ロボット少女は恋をする(9)
しかし、折角なのだから恋人っぽいことをしてみよう、という飛鳥の提案から、初心者カップルに優しい、映画館デートでもしてみることにした。
丁度、瑠璃が知っている作家が書いた小説を映画化したものを上映していた。
飛鳥も今までデートと呼べる活動をしたことが無いし、さらに相手はあの瑠璃。ガチガチに緊張しきってしまっている彼女が相手ではまともにコミュニケーションを一つ取るのでも難易度が高いと言える始末であり、相当ボロボロな結果になっていた。しかしまあ、お互い初めてなのだから、ということで、飛鳥は別に気にしていない。
そんなわけで、土曜日の夜。
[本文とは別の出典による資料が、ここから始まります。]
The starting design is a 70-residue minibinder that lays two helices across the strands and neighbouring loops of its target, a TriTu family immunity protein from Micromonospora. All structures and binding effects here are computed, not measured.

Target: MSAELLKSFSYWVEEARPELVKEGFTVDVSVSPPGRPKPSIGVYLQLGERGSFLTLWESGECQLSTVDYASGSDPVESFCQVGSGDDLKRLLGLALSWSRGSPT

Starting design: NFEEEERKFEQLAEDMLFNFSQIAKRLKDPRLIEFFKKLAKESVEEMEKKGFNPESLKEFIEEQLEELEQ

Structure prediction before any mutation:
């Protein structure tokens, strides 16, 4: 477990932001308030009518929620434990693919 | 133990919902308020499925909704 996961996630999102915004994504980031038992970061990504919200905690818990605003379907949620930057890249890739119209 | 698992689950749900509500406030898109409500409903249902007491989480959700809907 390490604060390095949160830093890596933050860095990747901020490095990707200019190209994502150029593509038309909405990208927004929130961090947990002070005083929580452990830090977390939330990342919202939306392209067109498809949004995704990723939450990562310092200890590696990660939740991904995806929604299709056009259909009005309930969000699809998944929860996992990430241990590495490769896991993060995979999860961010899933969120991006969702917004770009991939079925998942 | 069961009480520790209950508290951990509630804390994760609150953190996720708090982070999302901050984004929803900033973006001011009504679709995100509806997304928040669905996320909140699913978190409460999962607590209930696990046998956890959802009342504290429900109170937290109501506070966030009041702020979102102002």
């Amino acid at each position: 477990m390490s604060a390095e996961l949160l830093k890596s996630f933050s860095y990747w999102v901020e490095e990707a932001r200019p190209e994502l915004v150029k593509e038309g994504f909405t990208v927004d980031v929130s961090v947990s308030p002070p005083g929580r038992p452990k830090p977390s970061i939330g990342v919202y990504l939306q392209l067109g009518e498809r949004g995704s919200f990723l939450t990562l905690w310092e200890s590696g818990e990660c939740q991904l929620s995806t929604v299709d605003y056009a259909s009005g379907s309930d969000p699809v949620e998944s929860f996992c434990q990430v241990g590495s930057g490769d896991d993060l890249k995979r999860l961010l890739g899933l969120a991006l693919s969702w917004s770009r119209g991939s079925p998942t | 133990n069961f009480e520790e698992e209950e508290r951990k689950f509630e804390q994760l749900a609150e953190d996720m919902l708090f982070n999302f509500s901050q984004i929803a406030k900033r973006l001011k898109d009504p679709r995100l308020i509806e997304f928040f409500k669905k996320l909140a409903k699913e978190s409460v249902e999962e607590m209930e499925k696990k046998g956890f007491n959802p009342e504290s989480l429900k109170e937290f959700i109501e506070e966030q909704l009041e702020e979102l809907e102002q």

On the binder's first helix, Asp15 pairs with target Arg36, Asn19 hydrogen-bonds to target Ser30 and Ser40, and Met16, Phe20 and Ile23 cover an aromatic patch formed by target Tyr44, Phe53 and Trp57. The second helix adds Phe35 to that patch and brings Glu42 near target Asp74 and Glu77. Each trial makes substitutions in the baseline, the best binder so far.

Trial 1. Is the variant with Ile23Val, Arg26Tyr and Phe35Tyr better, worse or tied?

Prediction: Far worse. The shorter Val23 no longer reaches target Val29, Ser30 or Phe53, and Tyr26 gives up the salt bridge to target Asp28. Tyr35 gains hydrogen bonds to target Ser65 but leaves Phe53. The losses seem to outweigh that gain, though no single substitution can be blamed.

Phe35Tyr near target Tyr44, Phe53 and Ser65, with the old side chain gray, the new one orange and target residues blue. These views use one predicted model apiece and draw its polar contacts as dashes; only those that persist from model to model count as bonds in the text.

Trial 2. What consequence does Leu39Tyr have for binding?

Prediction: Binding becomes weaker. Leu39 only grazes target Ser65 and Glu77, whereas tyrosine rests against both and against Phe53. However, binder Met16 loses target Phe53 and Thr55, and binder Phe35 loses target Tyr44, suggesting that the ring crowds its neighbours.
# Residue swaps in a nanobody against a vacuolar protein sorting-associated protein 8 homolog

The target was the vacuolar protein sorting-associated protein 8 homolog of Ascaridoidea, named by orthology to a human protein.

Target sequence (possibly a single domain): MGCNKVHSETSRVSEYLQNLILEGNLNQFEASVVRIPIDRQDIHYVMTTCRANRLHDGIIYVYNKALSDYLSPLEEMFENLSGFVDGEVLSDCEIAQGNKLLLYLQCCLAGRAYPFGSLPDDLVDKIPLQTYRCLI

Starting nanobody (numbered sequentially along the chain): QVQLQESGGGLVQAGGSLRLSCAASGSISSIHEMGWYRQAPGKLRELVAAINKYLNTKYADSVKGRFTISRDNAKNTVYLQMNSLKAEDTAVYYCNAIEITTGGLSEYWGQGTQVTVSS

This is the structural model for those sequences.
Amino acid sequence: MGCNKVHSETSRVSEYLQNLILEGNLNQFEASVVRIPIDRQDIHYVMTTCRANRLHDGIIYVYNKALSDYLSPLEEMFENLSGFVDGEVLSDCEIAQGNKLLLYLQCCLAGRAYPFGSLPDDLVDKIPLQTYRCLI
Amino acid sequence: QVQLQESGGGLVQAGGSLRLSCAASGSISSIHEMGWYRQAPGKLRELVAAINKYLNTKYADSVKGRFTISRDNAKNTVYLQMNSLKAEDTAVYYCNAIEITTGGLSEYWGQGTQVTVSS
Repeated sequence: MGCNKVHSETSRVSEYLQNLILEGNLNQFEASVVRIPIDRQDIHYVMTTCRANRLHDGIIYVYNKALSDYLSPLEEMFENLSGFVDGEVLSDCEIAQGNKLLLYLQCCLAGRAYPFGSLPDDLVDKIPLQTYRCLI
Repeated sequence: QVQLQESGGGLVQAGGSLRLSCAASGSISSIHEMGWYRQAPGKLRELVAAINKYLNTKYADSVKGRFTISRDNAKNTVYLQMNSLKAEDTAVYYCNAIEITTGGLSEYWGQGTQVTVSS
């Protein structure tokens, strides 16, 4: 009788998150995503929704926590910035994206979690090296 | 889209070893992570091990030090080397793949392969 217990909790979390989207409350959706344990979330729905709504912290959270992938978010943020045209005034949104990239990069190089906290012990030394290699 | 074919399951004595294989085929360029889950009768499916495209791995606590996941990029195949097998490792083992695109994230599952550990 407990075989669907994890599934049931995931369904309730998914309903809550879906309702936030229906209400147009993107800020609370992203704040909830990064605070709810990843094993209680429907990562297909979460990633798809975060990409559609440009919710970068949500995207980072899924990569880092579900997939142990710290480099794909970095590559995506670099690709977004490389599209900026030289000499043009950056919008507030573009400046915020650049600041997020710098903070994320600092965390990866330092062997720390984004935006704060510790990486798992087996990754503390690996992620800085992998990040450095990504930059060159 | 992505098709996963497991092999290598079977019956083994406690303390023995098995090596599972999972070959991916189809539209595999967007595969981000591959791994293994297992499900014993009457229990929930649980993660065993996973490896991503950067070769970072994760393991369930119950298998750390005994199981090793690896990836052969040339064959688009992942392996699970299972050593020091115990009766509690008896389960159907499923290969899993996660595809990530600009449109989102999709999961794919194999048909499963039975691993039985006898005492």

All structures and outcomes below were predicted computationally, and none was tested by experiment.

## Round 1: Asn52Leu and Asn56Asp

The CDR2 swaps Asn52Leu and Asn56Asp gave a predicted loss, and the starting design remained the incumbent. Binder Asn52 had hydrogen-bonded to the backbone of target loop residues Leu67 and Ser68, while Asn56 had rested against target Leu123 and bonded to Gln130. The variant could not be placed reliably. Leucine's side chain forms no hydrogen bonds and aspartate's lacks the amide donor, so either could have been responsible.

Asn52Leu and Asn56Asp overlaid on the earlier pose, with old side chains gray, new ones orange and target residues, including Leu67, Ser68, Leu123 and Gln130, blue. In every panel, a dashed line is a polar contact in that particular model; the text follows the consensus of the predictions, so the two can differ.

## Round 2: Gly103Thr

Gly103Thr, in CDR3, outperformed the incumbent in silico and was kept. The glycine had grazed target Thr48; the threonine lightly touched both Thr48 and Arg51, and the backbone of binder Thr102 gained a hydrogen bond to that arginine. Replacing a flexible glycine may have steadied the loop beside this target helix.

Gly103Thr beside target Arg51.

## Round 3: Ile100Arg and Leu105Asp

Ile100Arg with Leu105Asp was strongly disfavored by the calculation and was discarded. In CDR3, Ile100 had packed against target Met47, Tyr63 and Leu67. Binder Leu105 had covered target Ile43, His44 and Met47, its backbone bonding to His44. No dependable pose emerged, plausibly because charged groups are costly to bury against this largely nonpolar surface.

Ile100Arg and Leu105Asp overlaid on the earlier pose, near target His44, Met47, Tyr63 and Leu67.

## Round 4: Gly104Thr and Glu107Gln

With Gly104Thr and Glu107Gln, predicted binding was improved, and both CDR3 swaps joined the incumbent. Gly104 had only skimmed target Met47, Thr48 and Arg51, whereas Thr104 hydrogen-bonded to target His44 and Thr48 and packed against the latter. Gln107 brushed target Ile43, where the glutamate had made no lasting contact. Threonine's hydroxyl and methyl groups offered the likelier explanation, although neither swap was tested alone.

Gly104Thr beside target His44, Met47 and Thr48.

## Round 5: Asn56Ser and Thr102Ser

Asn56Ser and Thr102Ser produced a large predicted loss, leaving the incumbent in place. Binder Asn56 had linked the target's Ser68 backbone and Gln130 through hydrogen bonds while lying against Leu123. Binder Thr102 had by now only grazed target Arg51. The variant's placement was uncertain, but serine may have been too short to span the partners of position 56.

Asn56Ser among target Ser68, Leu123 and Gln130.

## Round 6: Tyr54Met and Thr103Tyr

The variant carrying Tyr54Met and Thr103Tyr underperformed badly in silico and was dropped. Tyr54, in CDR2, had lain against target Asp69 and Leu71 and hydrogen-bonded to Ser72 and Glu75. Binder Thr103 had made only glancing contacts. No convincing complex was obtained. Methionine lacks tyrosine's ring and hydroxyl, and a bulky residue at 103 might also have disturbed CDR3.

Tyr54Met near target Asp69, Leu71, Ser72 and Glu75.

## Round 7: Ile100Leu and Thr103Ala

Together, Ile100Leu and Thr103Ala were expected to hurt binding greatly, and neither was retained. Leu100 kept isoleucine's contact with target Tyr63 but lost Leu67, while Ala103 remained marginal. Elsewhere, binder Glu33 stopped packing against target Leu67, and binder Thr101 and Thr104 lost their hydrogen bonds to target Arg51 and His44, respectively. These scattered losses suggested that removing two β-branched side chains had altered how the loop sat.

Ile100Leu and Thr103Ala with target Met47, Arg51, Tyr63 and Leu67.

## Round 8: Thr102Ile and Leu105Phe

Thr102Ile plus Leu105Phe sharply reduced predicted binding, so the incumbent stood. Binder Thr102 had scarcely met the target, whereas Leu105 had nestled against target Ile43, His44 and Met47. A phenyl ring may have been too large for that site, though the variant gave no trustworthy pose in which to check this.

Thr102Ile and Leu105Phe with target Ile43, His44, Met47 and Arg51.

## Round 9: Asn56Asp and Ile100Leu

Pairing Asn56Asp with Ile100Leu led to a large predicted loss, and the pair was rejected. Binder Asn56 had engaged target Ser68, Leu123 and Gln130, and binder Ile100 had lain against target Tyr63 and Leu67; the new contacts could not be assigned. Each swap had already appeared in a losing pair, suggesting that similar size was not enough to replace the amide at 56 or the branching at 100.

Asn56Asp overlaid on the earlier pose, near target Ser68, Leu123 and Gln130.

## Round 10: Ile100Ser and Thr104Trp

瑠璃とデートのようなものをした飛鳥は、家に帰ってきたわけである。
鍵を、開ける。
「……あい、てる?」
開ける方向に鍵を回しても、空回る。ほぼ同様のイベントが、少し前にあったことを思い出す。
「またか」
父親、和飛が来ているのだろう。ついでだ。ネネの事を聞いてみよう。なんとなく、深く詮索するのも躊躇われ、結局ネネが帰ってから連絡も何も入れていないのだ。
思いながら、ドアを開けると、しかしそこには予想だにしない光景があった。
玄関にキチンとそろえられた、子供サイズな靴。
「……!」
飛鳥は、それを見て、誰が来ているかを即座に判断し、靴を脱ぎ散らかして居間へ向かった。
飛鳥も、寂しかったのだ。もうあまり、最悪二度と、会うことも無いのだろうなと思っていた人物が存在している。
素直に嬉しかった。戻ってきてくれたのか。
そんな希望的観測を抱きながら、居間のドアを開けた。
「ネネ!」
そして、そこにいた。膝の上で猫を寝転がせて、そのあまりよろしくない毛並みを梳くようにゆっくり撫で摩る、ネネが。
「あ、おかえり」
思わず張り上げた飛鳥の声で目を覚ました猫が、四肢を思い切り伸ばした後、ネネの膝の上から立ち去った。
そして、当のネネは。あの無邪気な笑みはもうどこかに置き忘れてきた、と言わんばかりの、自嘲的な笑みを浮かべて、続けた。